PETALING JAYA: International experts have quashed the International Trade and Industry Ministry’s (MITI) argument that the Investor-State Dispute Settlements (ISDS) in the Trans-Pacific Partnership Agreement (TPPA) is harmless.
In defending the ISDS, Miti had said the provision, which allows foreign investors to take up cases against governments while bypassing court decisions, had already existed in Malaysia’s past treaties and was of little use.
But trade and international law experts told FMT in an exclusive interview that the rising awareness of the ISDS among foreign investors and law firms looking to make a hefty profit made the argument a ‘false reassurance.’
“No one was really aware, no one was really using these mechanisms until about 15 years ago…since then it has grown from a little fledgling tree into a gigantic plant that’s expanding everywhere,” said international investment law expert Dr Gus Van Harten.
“Companies are much more willing to use those mechanisms; they continue to be even more and more popular.”

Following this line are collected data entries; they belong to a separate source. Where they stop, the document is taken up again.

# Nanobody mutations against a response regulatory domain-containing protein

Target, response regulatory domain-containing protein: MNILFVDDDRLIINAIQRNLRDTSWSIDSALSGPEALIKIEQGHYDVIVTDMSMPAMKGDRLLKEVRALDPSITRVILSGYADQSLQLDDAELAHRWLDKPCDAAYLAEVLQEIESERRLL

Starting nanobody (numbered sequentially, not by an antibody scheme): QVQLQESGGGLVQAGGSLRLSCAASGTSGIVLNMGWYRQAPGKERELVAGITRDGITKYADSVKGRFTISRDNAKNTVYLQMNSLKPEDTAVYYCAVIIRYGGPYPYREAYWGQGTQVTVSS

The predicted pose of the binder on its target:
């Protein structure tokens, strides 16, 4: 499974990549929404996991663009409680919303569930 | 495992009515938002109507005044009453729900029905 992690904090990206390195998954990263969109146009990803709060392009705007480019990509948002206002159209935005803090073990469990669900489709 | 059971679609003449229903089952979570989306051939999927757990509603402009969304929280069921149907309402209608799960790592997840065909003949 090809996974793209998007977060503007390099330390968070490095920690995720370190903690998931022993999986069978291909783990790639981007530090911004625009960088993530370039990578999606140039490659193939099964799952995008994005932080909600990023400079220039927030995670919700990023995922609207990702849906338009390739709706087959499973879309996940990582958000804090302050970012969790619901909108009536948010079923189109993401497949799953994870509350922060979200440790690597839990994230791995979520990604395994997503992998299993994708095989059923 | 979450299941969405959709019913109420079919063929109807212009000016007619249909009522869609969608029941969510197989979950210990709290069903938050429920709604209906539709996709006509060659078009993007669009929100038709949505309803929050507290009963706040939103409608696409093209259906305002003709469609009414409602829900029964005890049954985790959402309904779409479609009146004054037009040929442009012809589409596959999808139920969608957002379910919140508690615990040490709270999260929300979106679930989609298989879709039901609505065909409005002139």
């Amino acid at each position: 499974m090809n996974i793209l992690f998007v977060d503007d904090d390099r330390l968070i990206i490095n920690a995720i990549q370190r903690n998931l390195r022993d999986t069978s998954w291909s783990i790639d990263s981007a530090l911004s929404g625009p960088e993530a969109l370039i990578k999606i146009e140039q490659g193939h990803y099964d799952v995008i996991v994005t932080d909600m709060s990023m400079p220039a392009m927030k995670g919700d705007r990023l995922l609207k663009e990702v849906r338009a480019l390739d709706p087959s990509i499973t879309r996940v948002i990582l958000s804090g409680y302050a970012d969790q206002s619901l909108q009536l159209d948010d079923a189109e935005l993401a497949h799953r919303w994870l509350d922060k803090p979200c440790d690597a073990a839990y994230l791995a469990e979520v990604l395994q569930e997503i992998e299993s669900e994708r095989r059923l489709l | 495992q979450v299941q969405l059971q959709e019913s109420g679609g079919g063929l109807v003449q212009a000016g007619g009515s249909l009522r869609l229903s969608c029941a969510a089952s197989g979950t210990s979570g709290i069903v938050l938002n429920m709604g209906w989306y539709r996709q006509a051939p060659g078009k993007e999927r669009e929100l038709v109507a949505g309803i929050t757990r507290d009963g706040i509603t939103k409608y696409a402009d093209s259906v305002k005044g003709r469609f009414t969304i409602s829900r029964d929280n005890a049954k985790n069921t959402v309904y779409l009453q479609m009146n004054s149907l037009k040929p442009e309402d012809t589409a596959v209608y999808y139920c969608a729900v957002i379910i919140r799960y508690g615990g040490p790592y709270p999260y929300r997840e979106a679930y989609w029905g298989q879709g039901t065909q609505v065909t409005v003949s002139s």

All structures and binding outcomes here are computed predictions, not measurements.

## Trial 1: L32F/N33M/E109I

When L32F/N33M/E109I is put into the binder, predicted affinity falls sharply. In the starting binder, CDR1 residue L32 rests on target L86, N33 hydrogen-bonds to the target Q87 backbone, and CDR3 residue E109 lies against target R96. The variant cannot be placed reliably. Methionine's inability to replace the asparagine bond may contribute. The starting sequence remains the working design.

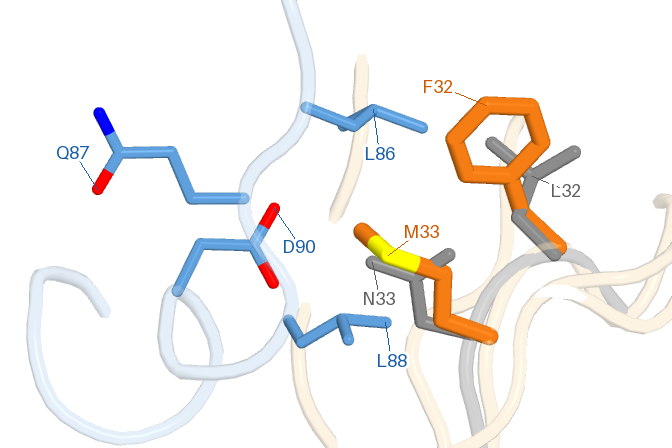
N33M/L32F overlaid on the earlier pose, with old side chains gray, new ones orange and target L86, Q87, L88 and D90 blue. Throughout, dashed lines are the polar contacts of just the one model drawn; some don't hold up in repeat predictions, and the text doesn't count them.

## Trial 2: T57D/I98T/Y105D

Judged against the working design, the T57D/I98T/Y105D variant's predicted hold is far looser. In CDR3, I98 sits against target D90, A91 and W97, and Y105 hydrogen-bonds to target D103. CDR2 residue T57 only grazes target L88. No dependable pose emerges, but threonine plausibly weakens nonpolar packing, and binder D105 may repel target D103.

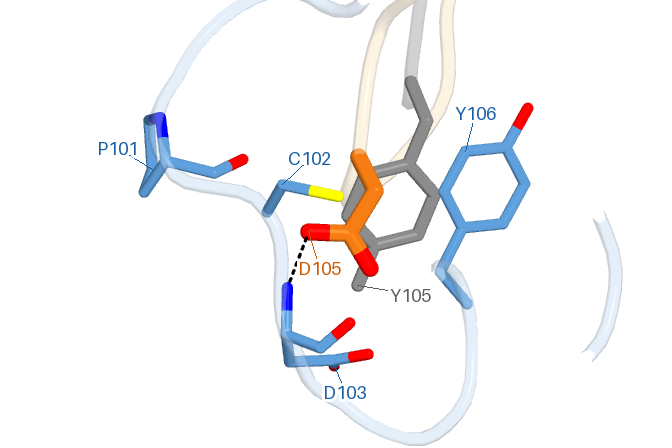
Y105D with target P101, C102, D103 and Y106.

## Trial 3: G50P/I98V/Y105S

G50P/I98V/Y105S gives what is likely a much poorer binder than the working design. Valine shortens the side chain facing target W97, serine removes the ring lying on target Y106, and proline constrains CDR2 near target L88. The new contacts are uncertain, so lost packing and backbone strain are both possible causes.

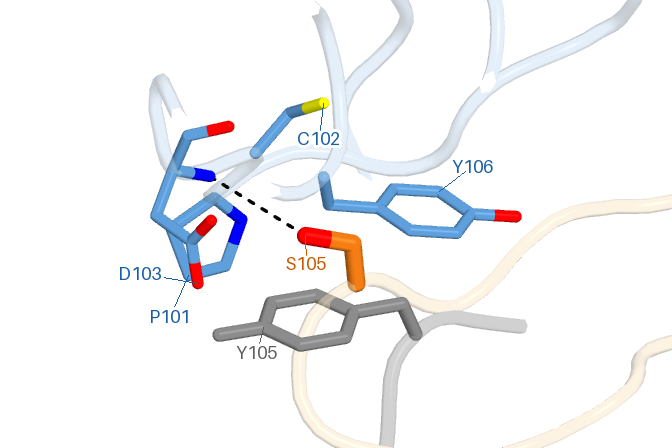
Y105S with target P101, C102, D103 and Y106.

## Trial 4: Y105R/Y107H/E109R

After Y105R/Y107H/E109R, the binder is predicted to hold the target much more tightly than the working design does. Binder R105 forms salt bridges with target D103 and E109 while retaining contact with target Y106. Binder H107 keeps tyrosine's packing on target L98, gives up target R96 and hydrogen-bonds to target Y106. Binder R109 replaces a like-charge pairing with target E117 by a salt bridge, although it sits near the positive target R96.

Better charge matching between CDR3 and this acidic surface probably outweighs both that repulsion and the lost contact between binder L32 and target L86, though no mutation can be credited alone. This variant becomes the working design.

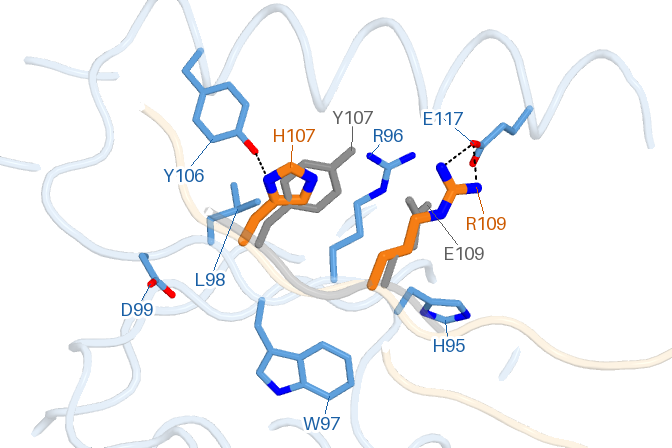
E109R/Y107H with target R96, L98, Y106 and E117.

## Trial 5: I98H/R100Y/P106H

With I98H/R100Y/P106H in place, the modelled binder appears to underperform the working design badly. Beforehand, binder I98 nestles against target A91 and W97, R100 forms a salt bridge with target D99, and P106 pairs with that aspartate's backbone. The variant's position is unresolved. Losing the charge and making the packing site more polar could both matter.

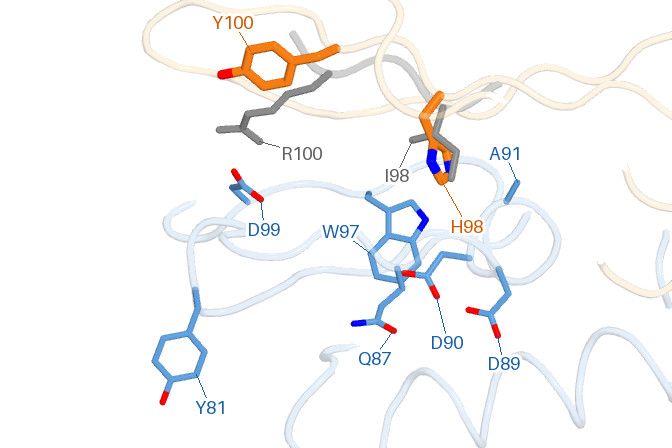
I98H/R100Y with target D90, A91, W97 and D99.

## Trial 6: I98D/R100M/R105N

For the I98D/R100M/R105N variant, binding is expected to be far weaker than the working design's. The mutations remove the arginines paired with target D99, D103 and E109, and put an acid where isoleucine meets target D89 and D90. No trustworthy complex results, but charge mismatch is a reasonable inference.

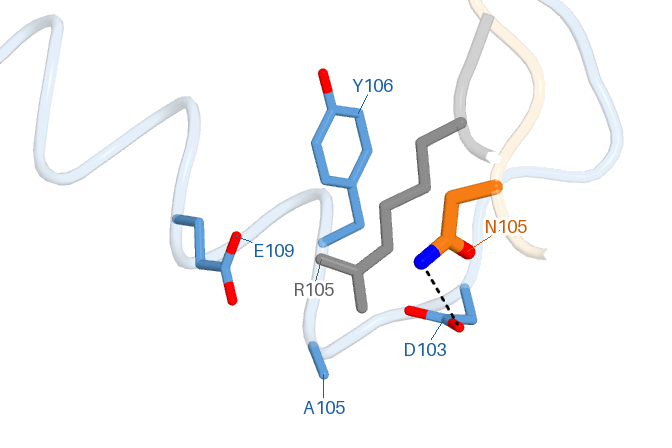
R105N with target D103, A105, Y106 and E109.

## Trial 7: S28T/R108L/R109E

The ISDS provision enables three arbitrators — one appointed by the state, the other by the foreign investors, and the third, if not agreed upon by both sides, is appointed by the World Bank – to overrule court decisions in cases brought up to them.
If the foreign investors win, the government will have to pay millions in compensation and loss of future profits. On the other hand, if the government wins, it gains nothing but must still foot the legal fees, which could cost around USD8 million or RM25.5 million.
One prominent case is that of tobacco company Philip Morris, which brought a claim against the Uruguayan and Australian governments for requiring the company to display graphic health warnings on its cigarette packs. The firm claimed that such warnings would affect its profits in the two countries.
Miti had previously said Malaysia has already signed 74 Investment Guarantee Agreements (IGA) since 1963, all of which contain a provision on ISDS.
“To date, only two cases have been brought against Malaysia under ISDS. One was decided in favour of the government while the other was annulled,” it said.
But Van Harten pointed out that none were bilateral treaties with the United States, and all were with countries whose investors were unlikely to sue Malaysia.
TPPA may open floodgates to claims
“The TPPA by far and away is the most likely to lead to claims, more likely than all of Malaysia’s other bilateral investments treated combined,” he said, adding that this was due to the key players involved in the trade pact.
The TPPA is a multi-lateral trade agreement that the United States – the leading negotiator in the talks – hopes will serve its role in developing a broader platform for trade liberalisation particularly throughout the Asia-Pacific region.
Malaysia is currently negotiating with 11 other countries comprising Australia, Brunei, Canada, Chile, Mexico, New Zealand, Peru, Singapore, the US, Vietnam and Japan to conclude the TPPA.
Van Harten also cast doubts on Malaysia’s track record of claims, pointing out that there was a possibility the government had settled disputes behind the scenes.
“One of the challenges we researchers find is how often the government backs down behind the scenes because of the threat of a claim or worry over a claim.
“That could be the explanation for Malaysia – the government has a different approach for handling these disputes, and, faced by a dispute or threatening claim, prefer to deal with that outside the public eye,” he said.